» WHAT THE TASK REQUIRES: Return only the final portion of the entries: the line with "R98V, with the" and every line after it, each one exact.

» Items from a data source:
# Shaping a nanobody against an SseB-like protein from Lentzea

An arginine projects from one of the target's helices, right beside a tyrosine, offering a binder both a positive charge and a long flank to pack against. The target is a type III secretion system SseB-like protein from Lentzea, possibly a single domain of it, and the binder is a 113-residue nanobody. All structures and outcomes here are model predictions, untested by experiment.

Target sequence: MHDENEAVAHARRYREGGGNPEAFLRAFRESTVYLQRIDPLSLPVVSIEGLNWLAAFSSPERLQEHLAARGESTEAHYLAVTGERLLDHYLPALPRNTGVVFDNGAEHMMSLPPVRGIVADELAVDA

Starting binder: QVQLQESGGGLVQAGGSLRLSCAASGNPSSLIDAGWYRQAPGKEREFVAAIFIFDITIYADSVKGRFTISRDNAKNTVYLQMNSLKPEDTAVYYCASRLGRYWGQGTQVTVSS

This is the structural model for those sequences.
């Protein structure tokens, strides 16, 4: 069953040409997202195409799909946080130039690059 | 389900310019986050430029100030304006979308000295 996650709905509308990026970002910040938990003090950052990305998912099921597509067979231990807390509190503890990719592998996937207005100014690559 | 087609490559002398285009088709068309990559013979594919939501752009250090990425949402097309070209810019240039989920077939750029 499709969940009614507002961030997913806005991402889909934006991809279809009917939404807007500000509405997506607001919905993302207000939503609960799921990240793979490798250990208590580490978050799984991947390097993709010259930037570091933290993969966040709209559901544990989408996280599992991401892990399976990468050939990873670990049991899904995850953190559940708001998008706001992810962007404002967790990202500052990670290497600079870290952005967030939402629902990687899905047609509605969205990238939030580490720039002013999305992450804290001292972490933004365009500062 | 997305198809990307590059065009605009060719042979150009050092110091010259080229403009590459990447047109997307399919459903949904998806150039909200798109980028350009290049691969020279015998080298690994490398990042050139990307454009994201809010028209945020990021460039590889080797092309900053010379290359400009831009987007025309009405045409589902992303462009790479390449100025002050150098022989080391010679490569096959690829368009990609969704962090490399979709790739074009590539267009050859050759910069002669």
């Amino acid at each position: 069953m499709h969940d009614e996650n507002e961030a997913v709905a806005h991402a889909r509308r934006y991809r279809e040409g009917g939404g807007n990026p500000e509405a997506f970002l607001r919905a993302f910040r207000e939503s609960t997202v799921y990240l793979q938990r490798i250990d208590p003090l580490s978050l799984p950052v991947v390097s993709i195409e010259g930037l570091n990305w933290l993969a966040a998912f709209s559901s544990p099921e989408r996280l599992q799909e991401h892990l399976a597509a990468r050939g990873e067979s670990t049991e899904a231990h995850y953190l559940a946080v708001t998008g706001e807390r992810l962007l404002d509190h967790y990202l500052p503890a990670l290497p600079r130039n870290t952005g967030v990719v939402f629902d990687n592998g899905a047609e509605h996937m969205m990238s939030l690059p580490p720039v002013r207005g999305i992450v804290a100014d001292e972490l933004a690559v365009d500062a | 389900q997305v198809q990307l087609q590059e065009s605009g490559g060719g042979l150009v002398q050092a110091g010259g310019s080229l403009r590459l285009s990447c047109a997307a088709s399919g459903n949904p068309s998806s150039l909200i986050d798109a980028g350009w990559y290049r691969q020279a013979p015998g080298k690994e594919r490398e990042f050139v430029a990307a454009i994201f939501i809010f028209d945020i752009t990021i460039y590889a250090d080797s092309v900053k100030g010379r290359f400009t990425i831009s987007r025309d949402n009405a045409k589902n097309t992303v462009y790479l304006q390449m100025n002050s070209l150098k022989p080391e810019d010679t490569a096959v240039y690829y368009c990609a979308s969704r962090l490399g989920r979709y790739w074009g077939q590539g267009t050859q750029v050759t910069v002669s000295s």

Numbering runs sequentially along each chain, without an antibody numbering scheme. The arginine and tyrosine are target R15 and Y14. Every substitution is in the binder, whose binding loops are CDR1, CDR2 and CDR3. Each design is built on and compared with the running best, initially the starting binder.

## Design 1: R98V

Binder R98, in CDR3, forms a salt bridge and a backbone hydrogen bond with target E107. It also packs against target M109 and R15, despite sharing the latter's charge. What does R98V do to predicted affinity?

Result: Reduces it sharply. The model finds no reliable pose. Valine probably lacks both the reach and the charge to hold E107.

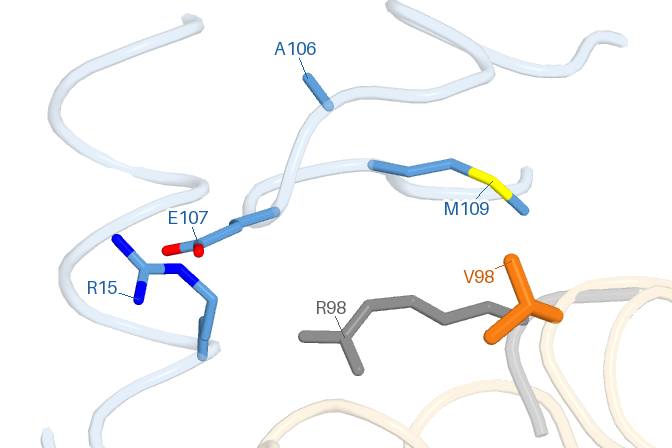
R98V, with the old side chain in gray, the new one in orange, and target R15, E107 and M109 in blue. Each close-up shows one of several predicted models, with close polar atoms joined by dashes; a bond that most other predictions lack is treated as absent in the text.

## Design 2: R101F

» EXERCISE RESULT:
R98V, with the old side chain in gray, the new one in orange, and target R15, E107 and M109 in blue. Each close-up shows one of several predicted models, with close polar atoms joined by dashes; a bond that most other predictions lack is treated as absent in the text.

## Design 2: R101F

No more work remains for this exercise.